第26章 祷告(第3/4页)
阿摩利斯跌倒在地毯上,用力按住自己的头,无法抑制“嗬嗬”的粗喘。
好像有万千只虫子在身体里爬动,将他身躯蚕食殆尽,从空洞的五官里爬出来,洪流一样淹进黑暗里。

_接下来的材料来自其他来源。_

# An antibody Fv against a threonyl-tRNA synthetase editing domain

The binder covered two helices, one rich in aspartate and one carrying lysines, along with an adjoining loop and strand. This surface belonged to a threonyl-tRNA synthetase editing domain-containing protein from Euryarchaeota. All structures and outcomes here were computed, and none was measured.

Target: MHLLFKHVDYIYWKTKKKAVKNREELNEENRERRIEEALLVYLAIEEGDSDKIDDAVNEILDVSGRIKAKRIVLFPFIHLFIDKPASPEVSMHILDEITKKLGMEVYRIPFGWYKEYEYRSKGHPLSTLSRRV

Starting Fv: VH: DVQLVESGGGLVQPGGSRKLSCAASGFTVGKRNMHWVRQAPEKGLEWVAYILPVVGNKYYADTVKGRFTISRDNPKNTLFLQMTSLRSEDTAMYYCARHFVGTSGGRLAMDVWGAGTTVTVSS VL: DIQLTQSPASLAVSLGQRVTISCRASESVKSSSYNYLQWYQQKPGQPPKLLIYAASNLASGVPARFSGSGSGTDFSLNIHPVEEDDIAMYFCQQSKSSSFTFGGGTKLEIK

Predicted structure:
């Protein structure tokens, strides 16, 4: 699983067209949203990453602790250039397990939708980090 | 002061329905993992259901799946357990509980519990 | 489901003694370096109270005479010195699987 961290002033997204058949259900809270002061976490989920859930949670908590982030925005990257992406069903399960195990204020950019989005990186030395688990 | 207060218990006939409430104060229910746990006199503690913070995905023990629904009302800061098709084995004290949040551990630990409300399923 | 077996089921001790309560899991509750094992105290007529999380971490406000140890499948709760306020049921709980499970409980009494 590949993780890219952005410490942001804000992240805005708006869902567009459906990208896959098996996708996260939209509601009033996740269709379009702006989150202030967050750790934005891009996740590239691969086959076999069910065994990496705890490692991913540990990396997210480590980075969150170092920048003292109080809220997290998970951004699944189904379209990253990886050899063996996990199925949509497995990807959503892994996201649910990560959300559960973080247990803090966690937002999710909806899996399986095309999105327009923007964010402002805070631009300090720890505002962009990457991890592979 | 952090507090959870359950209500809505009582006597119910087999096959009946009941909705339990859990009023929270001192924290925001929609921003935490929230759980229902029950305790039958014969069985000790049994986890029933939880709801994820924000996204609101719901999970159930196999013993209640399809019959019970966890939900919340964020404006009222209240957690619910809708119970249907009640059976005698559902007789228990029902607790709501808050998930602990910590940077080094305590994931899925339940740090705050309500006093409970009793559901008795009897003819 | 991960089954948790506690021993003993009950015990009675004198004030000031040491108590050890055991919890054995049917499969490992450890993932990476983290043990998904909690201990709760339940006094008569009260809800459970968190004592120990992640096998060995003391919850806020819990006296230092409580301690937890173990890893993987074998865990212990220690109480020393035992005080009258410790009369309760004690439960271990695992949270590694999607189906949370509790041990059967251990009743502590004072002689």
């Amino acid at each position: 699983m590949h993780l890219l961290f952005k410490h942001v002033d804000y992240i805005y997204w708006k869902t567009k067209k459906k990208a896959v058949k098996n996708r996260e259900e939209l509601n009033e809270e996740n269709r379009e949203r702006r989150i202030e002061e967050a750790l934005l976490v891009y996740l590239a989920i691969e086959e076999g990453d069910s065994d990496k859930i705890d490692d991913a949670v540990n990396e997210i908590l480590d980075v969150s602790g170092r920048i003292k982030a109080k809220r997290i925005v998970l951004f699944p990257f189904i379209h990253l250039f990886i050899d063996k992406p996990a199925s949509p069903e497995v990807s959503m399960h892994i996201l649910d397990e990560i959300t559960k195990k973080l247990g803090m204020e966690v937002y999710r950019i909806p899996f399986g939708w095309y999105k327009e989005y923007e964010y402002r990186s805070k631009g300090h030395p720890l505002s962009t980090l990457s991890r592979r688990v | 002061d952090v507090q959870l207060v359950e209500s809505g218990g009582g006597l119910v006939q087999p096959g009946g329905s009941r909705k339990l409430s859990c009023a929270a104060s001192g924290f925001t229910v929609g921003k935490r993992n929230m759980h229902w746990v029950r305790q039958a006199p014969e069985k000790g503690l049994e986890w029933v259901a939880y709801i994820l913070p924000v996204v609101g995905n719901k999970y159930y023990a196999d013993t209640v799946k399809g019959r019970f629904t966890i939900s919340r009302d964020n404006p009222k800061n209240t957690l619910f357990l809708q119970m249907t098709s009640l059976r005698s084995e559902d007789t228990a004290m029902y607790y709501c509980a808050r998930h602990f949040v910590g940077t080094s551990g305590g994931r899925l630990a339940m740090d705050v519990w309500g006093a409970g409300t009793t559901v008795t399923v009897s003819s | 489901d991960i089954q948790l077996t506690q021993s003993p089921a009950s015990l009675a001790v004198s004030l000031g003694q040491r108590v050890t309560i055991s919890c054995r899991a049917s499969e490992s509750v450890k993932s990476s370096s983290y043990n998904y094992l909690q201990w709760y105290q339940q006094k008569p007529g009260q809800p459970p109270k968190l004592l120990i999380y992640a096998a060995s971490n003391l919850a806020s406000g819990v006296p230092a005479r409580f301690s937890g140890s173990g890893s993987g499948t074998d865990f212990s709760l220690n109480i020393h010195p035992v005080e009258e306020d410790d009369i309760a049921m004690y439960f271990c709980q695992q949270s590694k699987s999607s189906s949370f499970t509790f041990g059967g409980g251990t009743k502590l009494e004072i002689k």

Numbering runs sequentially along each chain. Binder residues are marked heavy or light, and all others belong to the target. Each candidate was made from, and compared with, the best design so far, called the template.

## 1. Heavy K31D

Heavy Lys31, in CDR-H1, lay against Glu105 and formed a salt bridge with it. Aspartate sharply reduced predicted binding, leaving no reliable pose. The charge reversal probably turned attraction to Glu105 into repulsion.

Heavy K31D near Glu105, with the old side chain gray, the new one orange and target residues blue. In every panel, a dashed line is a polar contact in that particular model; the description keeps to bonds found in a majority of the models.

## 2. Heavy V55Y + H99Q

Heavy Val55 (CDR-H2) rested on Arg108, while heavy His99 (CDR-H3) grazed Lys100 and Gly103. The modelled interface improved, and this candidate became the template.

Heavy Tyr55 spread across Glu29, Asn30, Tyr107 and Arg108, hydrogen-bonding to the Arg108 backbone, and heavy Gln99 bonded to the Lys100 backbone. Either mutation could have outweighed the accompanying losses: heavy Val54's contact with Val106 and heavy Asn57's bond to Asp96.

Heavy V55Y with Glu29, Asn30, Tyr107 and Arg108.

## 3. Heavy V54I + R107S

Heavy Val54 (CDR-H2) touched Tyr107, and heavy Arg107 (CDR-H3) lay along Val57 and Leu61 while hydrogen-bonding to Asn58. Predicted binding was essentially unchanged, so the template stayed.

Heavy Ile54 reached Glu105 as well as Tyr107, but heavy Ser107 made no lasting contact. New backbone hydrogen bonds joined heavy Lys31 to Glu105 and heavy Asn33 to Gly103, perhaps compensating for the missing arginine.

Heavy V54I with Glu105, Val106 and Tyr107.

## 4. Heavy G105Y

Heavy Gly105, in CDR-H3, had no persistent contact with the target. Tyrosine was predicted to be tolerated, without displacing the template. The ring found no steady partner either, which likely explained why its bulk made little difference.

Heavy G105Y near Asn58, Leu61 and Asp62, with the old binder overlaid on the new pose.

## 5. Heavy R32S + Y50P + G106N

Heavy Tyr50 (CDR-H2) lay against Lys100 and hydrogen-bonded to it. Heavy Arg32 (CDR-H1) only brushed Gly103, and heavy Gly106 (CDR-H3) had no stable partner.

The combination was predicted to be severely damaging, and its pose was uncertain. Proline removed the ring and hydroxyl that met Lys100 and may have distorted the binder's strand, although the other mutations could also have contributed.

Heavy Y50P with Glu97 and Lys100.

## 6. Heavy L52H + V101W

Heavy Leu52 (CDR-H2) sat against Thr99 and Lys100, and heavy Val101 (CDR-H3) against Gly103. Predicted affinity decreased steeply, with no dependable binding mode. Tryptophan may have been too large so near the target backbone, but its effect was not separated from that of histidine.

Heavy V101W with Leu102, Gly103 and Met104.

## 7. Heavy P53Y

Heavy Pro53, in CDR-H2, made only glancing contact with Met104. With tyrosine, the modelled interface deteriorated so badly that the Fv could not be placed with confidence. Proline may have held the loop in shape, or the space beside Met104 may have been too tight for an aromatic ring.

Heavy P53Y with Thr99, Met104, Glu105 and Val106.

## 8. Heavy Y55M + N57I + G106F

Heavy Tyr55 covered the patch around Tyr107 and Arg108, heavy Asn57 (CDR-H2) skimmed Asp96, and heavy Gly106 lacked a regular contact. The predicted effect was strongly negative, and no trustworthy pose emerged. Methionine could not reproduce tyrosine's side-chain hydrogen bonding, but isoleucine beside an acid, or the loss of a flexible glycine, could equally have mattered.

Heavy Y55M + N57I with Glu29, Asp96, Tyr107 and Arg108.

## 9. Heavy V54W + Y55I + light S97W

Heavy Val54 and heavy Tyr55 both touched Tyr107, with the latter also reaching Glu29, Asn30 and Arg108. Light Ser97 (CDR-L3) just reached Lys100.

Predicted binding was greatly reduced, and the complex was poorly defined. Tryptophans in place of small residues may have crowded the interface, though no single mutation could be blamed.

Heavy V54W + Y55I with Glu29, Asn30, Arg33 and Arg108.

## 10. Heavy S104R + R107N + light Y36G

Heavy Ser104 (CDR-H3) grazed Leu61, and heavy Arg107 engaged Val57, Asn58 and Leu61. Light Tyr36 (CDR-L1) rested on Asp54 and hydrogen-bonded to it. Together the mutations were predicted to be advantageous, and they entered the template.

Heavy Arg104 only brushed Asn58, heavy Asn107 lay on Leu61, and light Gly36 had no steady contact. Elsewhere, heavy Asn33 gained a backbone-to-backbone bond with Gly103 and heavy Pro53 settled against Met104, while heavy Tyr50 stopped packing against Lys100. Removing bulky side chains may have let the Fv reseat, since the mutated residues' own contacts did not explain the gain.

他带着一副看起来完整的躯壳回归和平年代,但灵魂好像被永久留在了战场上。
也许他根本也没从战场上活着回来。
他已经和那场战争的绝大多数士兵一样,烂成了凡尔登的一摊血泥。
在极端的痛苦中,阿摩利斯最想不明白的是——那些记忆去而复返的契机是什么。
在圭亚那待着的几年里,他已经甚少再出现这种状况。
将脸重重压进随手扯过的枕头里,想把疼痛也捂死时,阿摩利斯嗅到熟悉的皂味。
从血黄的画面里裂开一道细细的缝隙,缝隙里散着淡到几乎没有的橄榄香味。
是他每天会用的那块香皂。
这一点平淡的气味,像是一个坐标,将迷途的人引回了圭亚那。
他缓缓抬起头,血色里的凡尔登如燃烧的画像褪灭成灰,阿摩利斯从遮目的发丝里认出了这个枕头。
淳小姐留宿那晚抱在怀里的枕头。
长指将枕头的两角揉在手里,他带着不明的怒气,大掌压向的不是缎料,而是那张总也看也不看他的脸。
阿摩利斯又四处寻找,找到了那晚她盖的被子。
别的就没有了。
最后他拖着枕头和被子,睡在了浴缸里。
枕头被狠狠压向脏腑,阿摩利斯借着痛苦稍缓的时机,想要再一次睡过去。
可这不是失眠,闭上眼睛之后更多的幻觉在追赶他。
还不够。
要是她能一直待在这间屋子里就好了,要是能将他的东西都用过,都染上一点气息就好了……
越想,越煎熬。
橱柜里剩的安眠药被尽数吞服,仍旧不能摆脱那些要将他吞没的消极情绪。
在推开阳台门和走下楼梯之间,阿摩利斯勉强做出对的选择。
下楼的步伐从墙撞到栏杆,在夜色中朝着某个方向走去。
—
神父的房门被敲响。
他从窗户看到那张苍白冷峭的脸,带着要走到悬崖边的摇摇欲坠。
神父起身拿起《圣经》打开了门:“又出现了吗?”
阿摩利斯点头:“打扰您了。”
他眼神慈爱,看着阿摩利斯如同看着自己的孩子。
“任何时候上帝都会回应你的祷告。”神父走出门,提着一盏油灯引路。
阿摩利斯跟在身后,他身上披着长袍,沉重垂坠的织物压在身上,能为他提供短暂的庇护。
被囚犯破坏过的小教堂里,一切已经重新修缮好,却丢失了一件圣遗物。
神父遗憾道:“我找遍了教堂的每一个角落,都没有它的踪影。”
那是一把匕首,战争之后,阿摩利斯的母亲交给他,是曾安放在阿西西圣方济各圣殿地下墓穴的石棺里,和圣方济各指骨待过的一把匕首。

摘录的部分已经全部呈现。